Da lato creativo si sono cercati dei punti fermi, un modello sempre più rigido che rispetti dei parametri di attenzione e interesse e permetta un controllo maggiore su come e cosa i titoli originali (specialmente quelli di punta) offrono agli abbonati. Notizia di qualche giorno fa: una proposta agli sceneggiatori di far annunciare ai personaggi le loro azioni mentre le compiono in modo da non far perdere il filo allo spettatore distratto.

L'idea è quella di fare in modo che l'utente possa essere sempre "supportato" (o, per dirla in altri termini, si possa permettere di essere passivo), senza mai essere sconvolto, ma solo solleticato a continuare la visione. Tutto deve essere più o meno prevedibile, tutto deve essere familiare, ma bisogna preoccuparsi di non annoiare mai. Un compito tutt'altro che semplice. Motivo per cui nascono anche gli easter egg, i personaggi metanarrativi e via dicendo, così che ci sia sempre un sottofondo ludico e domestico.
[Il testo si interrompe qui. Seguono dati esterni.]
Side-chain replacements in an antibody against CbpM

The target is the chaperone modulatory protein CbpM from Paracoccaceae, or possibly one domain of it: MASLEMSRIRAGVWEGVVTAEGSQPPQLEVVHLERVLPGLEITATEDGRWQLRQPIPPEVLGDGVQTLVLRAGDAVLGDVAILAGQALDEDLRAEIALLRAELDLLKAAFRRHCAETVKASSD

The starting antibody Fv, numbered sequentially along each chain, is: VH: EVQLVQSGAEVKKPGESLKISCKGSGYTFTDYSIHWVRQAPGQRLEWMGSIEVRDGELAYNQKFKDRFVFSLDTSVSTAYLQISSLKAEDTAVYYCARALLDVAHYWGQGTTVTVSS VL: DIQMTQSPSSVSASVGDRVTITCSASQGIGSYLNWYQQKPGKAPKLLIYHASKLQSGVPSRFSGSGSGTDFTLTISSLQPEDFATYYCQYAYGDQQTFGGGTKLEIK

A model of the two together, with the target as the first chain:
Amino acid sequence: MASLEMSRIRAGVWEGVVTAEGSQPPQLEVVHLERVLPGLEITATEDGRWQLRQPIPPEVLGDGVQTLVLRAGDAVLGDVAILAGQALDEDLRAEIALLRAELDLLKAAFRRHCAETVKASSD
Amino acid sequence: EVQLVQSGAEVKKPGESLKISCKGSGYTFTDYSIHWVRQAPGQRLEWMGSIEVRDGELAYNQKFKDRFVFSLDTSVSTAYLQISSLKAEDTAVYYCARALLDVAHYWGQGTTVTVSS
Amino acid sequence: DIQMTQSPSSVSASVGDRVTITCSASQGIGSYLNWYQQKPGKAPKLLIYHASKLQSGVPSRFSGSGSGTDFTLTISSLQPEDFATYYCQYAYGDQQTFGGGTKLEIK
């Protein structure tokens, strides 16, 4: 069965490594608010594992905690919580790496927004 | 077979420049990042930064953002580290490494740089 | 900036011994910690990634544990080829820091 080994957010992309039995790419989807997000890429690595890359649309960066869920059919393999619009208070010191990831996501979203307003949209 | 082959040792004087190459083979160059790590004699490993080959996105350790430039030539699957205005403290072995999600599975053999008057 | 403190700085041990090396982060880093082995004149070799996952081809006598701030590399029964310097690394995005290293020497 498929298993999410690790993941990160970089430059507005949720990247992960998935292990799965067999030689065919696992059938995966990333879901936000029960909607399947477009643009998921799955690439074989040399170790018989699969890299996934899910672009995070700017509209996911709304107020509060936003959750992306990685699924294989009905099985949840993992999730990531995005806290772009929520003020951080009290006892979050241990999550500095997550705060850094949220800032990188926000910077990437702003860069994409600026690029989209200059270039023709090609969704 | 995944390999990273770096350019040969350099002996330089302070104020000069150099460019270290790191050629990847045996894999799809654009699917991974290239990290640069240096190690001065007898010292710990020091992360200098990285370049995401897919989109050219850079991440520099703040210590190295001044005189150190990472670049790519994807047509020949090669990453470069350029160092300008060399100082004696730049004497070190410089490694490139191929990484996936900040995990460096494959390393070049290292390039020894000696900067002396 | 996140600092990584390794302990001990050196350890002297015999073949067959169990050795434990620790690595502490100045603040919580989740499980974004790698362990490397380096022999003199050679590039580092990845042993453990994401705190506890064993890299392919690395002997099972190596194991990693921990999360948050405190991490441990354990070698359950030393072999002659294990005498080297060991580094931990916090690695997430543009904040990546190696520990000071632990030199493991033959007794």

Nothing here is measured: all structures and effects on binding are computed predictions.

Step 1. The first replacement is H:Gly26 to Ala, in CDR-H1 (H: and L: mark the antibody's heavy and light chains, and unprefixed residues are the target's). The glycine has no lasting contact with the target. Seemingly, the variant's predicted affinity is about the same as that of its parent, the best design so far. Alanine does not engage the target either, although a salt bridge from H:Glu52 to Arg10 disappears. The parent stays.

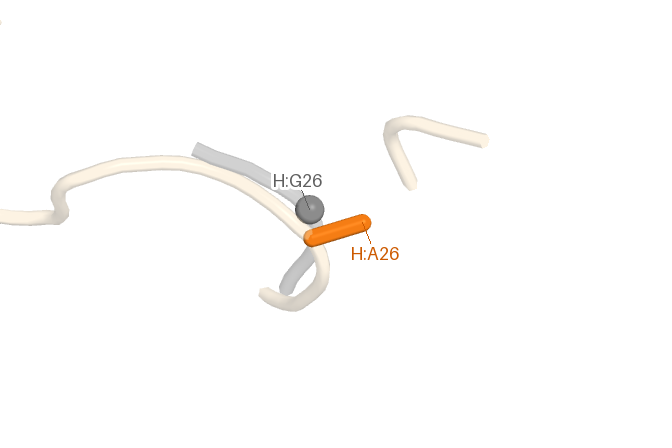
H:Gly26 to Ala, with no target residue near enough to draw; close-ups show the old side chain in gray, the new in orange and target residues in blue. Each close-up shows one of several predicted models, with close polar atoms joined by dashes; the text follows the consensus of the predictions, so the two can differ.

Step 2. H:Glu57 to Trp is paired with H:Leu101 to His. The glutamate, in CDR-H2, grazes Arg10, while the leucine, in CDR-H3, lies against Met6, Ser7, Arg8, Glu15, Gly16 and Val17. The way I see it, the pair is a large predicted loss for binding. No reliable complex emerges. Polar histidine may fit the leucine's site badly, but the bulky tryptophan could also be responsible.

Squid Game non solo non fa eccezione, ma rappresenta una punta di diamante di questo processo creativo legato a filo quadruplo con il ragionamento economico. Un processo creativo che si traduce in una formula del genere: presentazione e approccio apparentemente inediti e un restyling parziale della solita struttura (cioè personaggi e questioni nuove, ma meccaniche irrimediabilmente vecchie). L'operazione non riesce sempre, sia chiaro, anzi, finisce spesso con l'affondare il prodotto, ma con questa serie, invece, nonostante le scelte siano spesso viste come difetti, pare stiano funzionando. Basti pensare che al 3 dicembre la seconda stagione dello show ha infranto il record detenuto precedentemente da Mercoledì, arrivando a 68 milioni di spettatori. Ora bisognerà capire se, per la terza parte, si vedrà la necessità di dover cambiare.